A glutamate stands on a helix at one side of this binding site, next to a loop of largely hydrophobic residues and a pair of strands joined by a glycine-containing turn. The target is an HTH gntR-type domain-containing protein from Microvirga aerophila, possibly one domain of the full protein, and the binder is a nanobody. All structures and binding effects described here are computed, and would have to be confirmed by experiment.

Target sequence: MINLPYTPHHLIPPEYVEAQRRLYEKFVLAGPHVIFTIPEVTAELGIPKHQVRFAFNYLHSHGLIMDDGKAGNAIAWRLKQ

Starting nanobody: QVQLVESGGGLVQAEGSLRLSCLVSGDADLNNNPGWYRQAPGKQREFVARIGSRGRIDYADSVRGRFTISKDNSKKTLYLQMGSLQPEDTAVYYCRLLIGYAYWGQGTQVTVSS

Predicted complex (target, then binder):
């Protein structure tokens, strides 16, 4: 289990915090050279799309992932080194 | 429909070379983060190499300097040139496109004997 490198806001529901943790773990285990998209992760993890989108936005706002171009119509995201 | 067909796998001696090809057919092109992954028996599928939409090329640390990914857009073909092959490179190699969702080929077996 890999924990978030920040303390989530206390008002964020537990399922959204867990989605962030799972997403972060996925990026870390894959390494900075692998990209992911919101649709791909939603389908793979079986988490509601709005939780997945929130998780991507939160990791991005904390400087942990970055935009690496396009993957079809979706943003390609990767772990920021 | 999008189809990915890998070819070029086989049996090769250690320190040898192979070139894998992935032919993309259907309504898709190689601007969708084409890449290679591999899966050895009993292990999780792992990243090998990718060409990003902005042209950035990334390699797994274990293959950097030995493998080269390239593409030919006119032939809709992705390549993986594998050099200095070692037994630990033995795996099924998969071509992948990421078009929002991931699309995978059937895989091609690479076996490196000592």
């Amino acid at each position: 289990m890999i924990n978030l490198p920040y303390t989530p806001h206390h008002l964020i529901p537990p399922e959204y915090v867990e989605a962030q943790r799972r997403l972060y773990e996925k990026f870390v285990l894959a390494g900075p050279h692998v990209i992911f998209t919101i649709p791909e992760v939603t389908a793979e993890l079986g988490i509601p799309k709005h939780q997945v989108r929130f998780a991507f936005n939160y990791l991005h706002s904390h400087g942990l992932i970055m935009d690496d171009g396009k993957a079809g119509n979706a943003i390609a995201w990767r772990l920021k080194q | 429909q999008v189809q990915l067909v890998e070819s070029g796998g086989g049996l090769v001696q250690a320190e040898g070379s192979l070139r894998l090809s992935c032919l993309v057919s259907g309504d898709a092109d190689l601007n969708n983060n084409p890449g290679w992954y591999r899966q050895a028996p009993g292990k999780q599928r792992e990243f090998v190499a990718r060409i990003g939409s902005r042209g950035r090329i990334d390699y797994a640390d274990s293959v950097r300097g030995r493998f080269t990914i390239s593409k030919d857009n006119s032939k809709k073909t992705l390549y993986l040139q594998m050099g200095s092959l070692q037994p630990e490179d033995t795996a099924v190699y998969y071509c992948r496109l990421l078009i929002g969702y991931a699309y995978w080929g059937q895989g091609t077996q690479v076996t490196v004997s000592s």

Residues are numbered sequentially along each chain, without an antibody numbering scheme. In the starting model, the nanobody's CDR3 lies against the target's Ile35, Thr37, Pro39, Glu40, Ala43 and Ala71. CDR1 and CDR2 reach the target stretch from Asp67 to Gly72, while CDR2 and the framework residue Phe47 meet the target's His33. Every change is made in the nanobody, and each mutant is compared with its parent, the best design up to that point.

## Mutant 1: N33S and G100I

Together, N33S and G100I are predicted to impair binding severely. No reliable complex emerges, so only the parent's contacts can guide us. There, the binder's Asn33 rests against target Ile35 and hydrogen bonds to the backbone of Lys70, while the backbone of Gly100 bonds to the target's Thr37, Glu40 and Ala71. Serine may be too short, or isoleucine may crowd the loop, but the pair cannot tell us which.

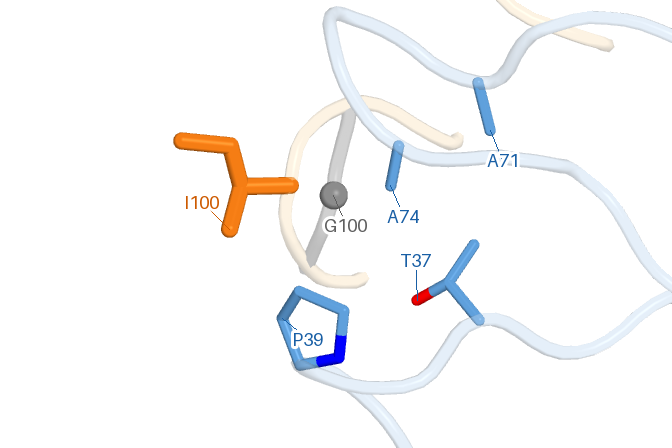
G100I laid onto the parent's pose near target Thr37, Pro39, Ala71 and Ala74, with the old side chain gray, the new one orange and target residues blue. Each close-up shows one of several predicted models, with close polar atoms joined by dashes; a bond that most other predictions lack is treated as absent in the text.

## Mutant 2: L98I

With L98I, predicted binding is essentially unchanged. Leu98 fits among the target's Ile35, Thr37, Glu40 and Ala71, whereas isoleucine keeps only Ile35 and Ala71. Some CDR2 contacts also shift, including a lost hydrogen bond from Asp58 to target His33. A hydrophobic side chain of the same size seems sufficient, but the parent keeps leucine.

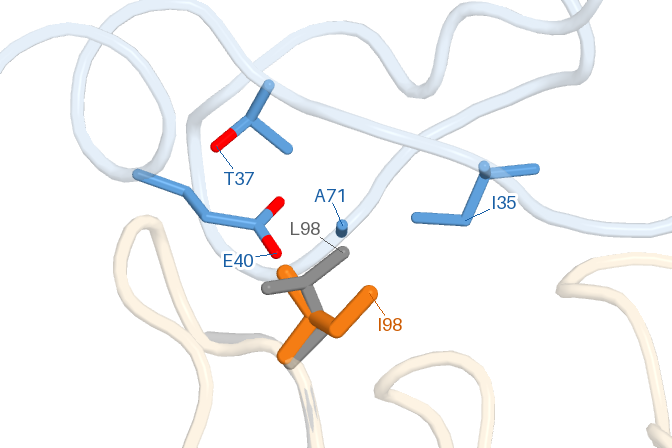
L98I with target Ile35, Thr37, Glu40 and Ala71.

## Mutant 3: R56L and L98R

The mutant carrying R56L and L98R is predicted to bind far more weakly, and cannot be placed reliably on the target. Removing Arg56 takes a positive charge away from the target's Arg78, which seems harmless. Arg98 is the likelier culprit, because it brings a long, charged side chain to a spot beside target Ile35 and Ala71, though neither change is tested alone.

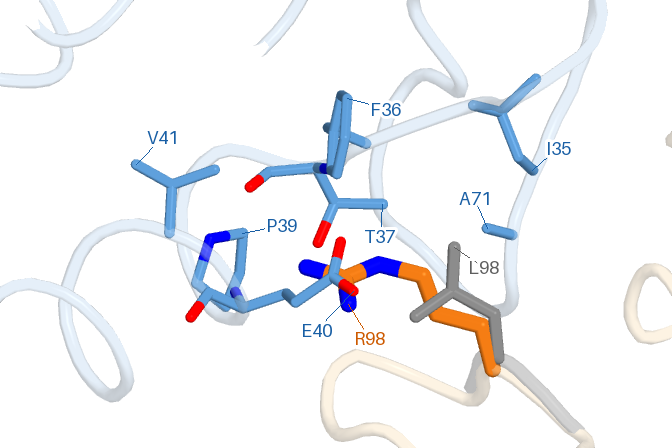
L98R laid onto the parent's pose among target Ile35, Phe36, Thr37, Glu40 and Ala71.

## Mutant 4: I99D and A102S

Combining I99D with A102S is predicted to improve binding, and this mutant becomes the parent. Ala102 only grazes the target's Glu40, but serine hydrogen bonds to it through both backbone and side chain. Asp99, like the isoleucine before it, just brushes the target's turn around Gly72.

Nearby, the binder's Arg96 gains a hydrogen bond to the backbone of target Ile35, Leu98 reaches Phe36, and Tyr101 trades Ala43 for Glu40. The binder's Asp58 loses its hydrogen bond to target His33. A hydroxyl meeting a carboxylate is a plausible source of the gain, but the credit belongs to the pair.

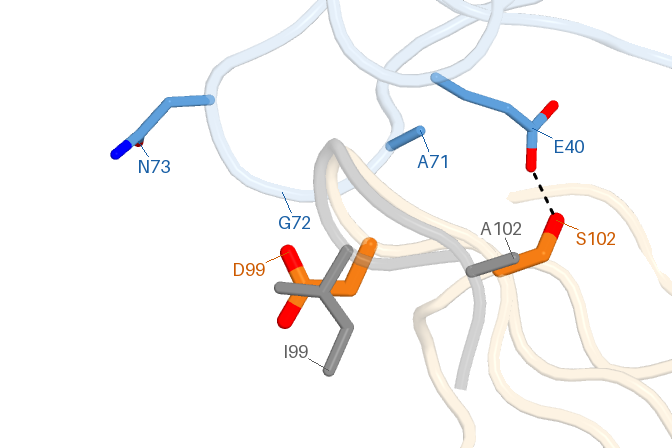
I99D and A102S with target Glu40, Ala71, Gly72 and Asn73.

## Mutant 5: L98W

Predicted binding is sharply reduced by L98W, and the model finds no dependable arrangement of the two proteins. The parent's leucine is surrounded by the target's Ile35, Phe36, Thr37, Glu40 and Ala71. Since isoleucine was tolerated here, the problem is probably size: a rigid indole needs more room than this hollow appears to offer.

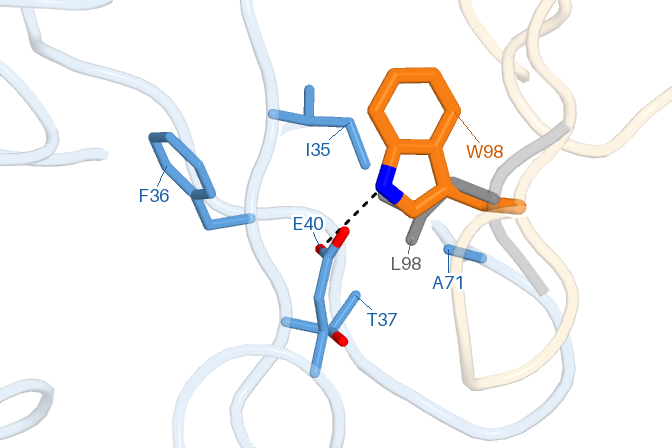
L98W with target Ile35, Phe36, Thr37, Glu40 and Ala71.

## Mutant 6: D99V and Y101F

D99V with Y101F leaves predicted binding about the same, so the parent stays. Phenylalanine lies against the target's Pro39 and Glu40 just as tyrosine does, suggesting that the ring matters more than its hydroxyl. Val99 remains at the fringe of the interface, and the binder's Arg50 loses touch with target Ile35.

=-=-=-=-=

## Task
From the records above, quote word for word only the lines beginning at the line that has "Predicted binding is sharply" and stopping after the line that has "## Mutant 6: D99V and Y101F". Omit the pictures.

## Expected output
Predicted binding is sharply reduced by L98W, and the model finds no dependable arrangement of the two proteins. The parent's leucine is surrounded by the target's Ile35, Phe36, Thr37, Glu40 and Ala71. Since isoleucine was tolerated here, the problem is probably size: a rigid indole needs more room than this hollow appears to offer.

L98W with target Ile35, Phe36, Thr37, Glu40 and Ala71.

## Mutant 6: D99V and Y101F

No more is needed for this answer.